** RECORDED DATA **
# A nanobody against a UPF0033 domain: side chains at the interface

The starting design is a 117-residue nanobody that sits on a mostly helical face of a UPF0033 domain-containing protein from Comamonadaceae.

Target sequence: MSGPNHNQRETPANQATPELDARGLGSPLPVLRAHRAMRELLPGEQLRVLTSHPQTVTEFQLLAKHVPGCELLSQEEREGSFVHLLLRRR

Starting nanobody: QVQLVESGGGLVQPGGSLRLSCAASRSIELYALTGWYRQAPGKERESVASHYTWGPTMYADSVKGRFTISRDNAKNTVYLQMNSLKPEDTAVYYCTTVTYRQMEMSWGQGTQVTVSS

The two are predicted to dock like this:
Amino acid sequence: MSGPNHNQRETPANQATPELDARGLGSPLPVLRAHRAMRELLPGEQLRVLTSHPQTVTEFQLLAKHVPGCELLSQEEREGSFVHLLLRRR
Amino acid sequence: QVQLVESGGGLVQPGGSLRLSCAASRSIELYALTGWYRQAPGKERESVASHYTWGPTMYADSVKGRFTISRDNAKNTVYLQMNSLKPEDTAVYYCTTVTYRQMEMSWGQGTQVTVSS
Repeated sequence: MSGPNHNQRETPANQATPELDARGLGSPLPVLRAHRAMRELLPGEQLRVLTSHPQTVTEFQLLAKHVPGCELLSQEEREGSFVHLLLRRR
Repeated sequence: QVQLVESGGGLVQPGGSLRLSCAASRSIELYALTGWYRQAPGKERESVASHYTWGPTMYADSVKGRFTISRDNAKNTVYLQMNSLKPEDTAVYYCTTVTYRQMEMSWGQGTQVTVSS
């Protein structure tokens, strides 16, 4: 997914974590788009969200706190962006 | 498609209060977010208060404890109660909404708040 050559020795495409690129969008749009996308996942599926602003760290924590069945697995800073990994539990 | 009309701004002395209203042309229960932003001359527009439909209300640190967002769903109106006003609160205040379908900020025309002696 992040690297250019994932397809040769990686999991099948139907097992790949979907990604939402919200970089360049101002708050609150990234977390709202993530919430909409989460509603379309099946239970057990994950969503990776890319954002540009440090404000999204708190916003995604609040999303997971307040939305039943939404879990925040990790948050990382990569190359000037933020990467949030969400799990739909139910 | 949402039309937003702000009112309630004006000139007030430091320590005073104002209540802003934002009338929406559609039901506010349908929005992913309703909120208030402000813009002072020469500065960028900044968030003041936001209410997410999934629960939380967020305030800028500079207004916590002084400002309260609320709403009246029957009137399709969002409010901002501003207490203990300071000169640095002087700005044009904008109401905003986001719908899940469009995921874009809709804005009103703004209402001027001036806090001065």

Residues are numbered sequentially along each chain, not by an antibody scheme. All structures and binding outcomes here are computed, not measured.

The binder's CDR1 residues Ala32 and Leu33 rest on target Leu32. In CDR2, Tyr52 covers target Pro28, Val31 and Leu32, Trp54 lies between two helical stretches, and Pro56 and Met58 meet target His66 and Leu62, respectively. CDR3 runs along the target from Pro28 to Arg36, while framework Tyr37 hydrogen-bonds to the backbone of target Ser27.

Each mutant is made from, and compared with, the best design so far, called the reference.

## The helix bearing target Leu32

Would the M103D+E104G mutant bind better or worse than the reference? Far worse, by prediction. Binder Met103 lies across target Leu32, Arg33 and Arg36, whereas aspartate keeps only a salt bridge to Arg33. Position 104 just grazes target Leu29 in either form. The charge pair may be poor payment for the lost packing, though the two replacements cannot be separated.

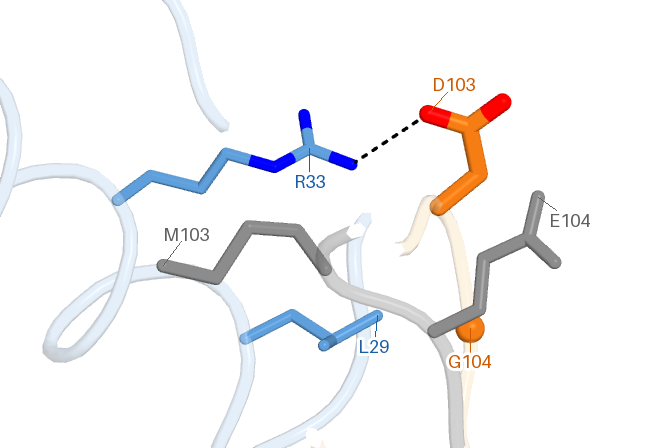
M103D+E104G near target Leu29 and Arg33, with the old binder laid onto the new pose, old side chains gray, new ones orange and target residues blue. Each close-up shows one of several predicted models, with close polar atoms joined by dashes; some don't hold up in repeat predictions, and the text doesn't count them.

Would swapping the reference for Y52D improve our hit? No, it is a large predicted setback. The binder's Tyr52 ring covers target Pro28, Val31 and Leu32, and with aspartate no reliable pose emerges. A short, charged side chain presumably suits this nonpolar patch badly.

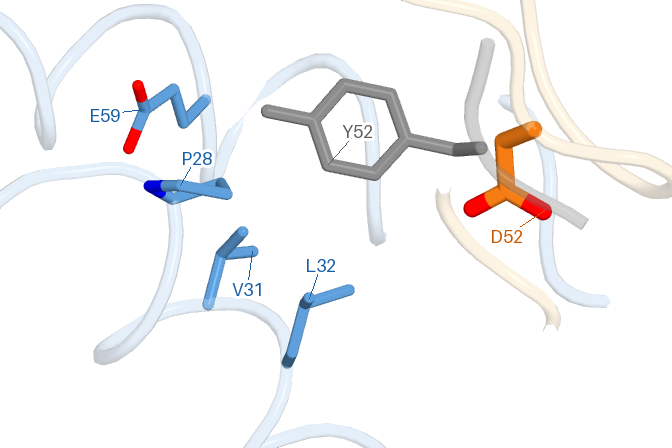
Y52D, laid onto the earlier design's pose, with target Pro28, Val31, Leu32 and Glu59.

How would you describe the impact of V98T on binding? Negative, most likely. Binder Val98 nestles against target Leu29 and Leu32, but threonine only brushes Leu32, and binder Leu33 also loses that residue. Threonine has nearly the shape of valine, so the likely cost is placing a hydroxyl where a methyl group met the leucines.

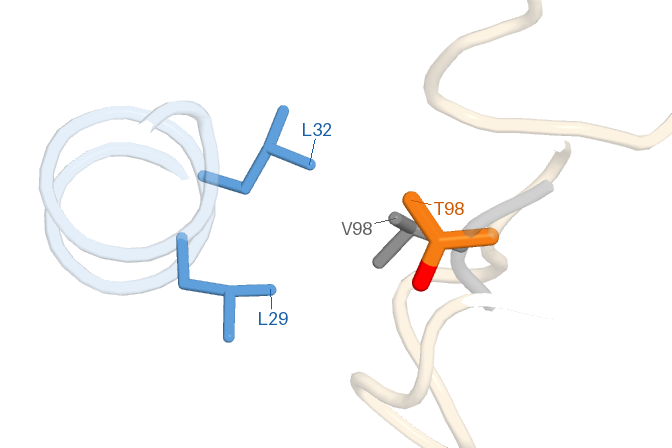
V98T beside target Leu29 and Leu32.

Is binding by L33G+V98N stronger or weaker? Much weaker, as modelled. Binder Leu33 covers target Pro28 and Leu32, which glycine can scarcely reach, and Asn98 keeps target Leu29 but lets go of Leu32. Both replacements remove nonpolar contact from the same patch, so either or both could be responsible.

** WHAT THE EXERCISE ASKS **
In the answer, give the lines from the first line of the data through the line with "The two are", exactly as they appear and with no additions.

** TASK RESPONSE **
# A nanobody against a UPF0033 domain: side chains at the interface

The starting design is a 117-residue nanobody that sits on a mostly helical face of a UPF0033 domain-containing protein from Comamonadaceae.

Target sequence: MSGPNHNQRETPANQATPELDARGLGSPLPVLRAHRAMRELLPGEQLRVLTSHPQTVTEFQLLAKHVPGCELLSQEEREGSFVHLLLRRR

Starting nanobody: QVQLVESGGGLVQPGGSLRLSCAASRSIELYALTGWYRQAPGKERESVASHYTWGPTMYADSVKGRFTISRDNAKNTVYLQMNSLKPEDTAVYYCTTVTYRQMEMSWGQGTQVTVSS

The two are predicted to dock like this:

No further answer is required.